Thursday, July 28, 2022

Who Is Our Ukraine Policy For?

By Nate Hochman

Wednesday, July 27, 2022

 

Seven in ten Americans say inflation is “a very big problem for the country,” according to a May public opinion poll from the Pew Research Center. That makes the issue far and away the most pressing concern in the minds of the public — some 15 points above “the affordability of health care,” which 55 percent of Americans ranked as “a very big problem” in the survey.

 

Ukrainian president Volodymyr Zelensky might not be reading American public-opinion polls, but he’s certainly aware inflation is a problem around the world. So it was odd for him to dismiss inflation as “nothing” in his interview yesterday with Piers Morgan. When asked about the “growing number of Americans who don’t think the country should be spending so much money on a war in Europe when there are so many problems domestically,” Zelensky responded that Ukrainians were “fighting for absolutely communal values” and that “therefore, inflation is nothing, COVID is nothing. Ask those people who lost their children, their peace, their property at the beginning of the full-scale Russian invasion. Who is thinking about masks and COVID? Who is thinking about inflation? These things are secondary.”

 

It should go without saying, of course, that for the Ukrainians fighting for their lives, the financial concerns of Americans struggling to make ends meet here at home would seem trivial. High gas prices 4,000 miles away don’t mean much when you’re in a war for the survival of your nation. But Zelensky was talking about U.S. foreign policy. He wasn’t only arguing that inflation and Covid didn’t matter to Ukrainians in the face of Russia’s invasion. He was arguing that, relatively speaking, it shouldn’t matter to Americans; their domestic concerns should not affect their willingness to support the “communal values” for which Ukraine fights, values he believes “are professed in the United States and in Europe.” Zelensky adds that the “integrity” of the United States is at stake in the conflict.

 

With respect to Zelensky, he is not the one who gets to determine American foreign policy. Call me old-school, but I tend to think American foreign policy should be oriented toward serving the interests of the American people. We can unite in solidarity with the Ukrainian people’s struggle against Putin’s aggression, providing aid to help with their war effort, but our assistance should be dictated by — and directed toward — the American interestAs Ukraine’s leader, Zelensky is obviously going to want us to subordinate our domestic concerns to those of the country he leads. But America should think of its own interests first.
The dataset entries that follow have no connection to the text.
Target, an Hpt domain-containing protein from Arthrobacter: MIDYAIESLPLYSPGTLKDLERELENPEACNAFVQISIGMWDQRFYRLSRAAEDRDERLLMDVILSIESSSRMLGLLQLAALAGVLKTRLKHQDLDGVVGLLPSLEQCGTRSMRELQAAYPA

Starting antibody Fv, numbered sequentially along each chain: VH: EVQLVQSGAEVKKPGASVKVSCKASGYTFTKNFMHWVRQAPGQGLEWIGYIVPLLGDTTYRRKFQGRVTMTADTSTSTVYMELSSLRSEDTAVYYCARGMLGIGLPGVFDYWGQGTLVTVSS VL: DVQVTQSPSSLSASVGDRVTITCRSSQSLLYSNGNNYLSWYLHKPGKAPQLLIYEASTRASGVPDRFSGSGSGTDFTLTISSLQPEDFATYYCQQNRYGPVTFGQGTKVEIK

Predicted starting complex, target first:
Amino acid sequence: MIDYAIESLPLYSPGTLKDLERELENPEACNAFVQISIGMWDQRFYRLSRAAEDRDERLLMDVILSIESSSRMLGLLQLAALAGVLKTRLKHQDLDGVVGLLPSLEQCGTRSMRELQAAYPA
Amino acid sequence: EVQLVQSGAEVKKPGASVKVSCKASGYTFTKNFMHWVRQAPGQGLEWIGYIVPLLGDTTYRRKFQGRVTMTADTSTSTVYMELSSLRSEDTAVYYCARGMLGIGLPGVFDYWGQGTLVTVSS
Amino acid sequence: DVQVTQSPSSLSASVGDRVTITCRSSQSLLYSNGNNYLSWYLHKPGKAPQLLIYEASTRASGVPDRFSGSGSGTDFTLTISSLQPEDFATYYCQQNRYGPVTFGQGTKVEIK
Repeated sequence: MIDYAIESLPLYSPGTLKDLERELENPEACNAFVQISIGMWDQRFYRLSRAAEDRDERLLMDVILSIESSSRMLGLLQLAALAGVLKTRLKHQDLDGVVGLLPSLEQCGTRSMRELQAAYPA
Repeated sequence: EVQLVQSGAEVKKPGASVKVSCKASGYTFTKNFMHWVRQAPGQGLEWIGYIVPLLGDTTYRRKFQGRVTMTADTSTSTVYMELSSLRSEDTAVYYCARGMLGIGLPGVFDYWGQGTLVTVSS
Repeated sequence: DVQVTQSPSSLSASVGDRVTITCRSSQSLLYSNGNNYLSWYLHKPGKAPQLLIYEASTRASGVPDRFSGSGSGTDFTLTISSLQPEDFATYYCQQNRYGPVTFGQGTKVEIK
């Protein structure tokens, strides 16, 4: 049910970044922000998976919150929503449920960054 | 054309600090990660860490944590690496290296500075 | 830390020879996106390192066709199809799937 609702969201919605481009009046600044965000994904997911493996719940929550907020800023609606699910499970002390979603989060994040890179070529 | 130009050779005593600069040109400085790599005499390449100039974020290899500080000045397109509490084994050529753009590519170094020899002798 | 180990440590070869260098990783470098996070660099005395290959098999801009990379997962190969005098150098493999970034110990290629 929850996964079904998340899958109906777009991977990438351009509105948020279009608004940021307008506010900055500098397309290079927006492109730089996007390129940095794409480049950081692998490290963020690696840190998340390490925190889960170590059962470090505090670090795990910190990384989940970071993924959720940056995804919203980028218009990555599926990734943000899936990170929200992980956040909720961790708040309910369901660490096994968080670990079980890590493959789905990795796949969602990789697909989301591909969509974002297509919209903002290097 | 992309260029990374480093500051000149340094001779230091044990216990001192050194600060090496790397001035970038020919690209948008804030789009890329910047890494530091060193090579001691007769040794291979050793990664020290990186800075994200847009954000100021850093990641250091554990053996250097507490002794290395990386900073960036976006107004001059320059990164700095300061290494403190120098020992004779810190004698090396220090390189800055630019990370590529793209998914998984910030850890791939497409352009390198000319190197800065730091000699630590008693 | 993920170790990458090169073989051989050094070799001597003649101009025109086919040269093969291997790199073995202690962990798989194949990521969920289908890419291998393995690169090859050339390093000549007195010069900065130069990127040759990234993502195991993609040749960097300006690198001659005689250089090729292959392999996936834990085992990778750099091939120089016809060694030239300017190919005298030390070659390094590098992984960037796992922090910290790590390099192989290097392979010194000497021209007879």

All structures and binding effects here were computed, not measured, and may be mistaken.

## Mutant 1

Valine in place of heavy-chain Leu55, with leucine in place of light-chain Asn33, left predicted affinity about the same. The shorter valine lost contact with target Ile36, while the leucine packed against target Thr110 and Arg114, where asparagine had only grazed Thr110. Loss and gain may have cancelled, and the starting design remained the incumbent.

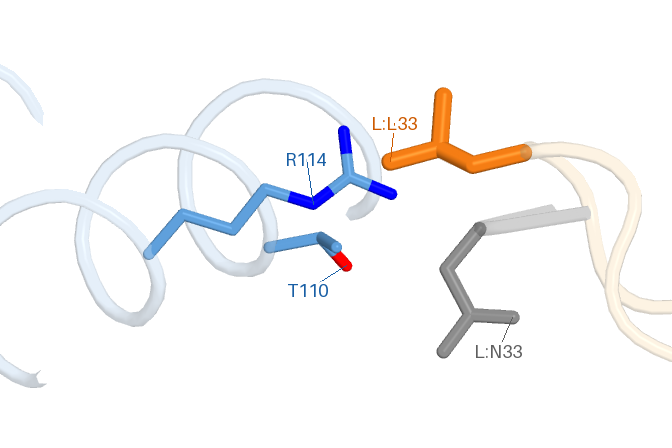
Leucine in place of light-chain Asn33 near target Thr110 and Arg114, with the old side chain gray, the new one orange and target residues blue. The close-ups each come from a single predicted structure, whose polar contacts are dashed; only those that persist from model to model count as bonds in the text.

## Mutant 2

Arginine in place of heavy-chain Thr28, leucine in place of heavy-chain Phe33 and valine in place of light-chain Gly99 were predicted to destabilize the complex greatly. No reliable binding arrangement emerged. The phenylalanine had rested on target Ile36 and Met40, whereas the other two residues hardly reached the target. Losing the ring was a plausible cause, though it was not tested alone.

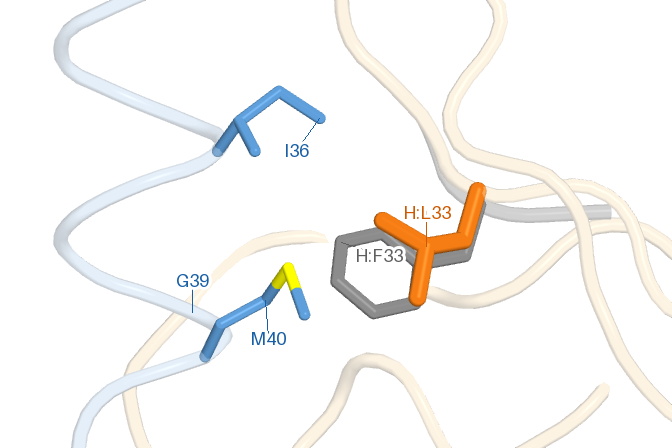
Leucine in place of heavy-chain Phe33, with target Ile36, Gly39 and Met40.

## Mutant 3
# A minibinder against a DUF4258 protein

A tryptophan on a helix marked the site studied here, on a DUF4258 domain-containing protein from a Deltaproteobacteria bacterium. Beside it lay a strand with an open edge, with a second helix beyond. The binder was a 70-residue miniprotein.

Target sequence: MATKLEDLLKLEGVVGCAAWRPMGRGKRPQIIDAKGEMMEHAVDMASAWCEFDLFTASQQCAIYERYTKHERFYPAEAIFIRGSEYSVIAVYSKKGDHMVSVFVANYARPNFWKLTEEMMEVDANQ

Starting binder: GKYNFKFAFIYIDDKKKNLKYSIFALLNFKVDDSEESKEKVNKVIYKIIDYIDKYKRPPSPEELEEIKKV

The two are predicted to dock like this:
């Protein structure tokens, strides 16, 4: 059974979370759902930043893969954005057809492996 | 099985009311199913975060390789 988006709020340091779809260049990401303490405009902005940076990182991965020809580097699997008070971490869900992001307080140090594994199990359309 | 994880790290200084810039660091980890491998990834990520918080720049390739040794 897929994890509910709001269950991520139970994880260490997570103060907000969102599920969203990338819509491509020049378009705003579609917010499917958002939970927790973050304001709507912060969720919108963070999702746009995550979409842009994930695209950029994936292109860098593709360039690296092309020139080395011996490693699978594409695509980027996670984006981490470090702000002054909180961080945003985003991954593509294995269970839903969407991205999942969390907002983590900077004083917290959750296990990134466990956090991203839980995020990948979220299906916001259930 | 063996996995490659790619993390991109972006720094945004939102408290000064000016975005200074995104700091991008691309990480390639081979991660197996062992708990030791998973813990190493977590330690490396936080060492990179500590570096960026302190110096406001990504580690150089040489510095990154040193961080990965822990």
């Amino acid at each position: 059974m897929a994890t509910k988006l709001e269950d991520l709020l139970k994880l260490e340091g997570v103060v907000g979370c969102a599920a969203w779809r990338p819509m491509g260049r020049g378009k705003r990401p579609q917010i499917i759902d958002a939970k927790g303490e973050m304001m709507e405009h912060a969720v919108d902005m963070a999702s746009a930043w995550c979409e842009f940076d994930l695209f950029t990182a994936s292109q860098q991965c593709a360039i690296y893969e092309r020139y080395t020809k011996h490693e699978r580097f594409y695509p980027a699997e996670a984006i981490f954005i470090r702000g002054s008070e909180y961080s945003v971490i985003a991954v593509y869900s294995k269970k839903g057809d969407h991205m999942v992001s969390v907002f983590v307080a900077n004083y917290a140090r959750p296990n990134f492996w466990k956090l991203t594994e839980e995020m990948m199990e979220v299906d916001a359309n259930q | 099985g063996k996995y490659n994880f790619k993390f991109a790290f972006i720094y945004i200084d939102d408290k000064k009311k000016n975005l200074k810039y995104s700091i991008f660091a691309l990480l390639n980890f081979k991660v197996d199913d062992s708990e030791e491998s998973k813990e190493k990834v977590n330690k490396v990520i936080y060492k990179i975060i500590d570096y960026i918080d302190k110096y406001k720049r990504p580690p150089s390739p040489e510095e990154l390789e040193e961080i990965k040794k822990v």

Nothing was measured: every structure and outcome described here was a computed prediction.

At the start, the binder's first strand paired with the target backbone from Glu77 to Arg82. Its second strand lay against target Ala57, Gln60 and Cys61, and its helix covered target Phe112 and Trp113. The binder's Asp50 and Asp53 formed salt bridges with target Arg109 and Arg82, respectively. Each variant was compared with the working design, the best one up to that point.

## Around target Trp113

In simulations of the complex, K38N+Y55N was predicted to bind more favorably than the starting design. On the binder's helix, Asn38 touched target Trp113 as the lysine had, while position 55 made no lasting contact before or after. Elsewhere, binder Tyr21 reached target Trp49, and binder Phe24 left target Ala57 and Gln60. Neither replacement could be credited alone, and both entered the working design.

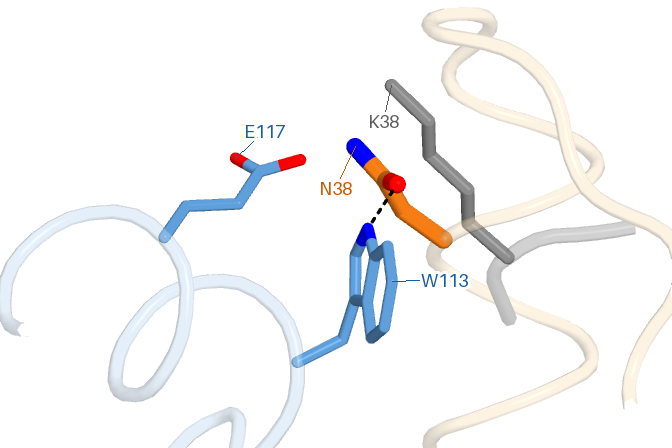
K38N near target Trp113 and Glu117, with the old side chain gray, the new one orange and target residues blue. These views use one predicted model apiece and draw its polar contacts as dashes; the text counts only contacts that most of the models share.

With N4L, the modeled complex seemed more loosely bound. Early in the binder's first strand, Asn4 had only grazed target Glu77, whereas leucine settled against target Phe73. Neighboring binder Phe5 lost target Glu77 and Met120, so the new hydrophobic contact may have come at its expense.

Appealing to financially insecure Americans by downplaying their problems is, to put it mildly, not a recipe for winning over hearts and minds in the nation that has been Ukraine’s most generous backer during the war. (This, alongside a Vogue photo shoot, doesn’t strike me as prudent optics either.)

 

If Zelensky wants to make a case for continued American support, he should be able to explain why such policies are in the American interest. And he should explain it in concrete, material terms, without abstract appeals to vaguely-defined “communal values” or side-swipes at struggling working- and middle-class Americans who are already predisposed to wonder how sending billions of their tax dollars to a conflict in a far-away country is serving their communities.

 

Zelensky and the Ukrainian people have been courageous in their fight to resist Putin’s advances, and the moral case for their cause is unambiguous. But he should not be so dismissive of America’s own problems as he makes the case for continued American support. We are an exceptionally generous country, but not infinitely so. To Americans, inflation is not “nothing”; it matters a great deal. Zelensky should be able to convey that he understands this. If he fails to do so, he might find his cause suffering in America as a result.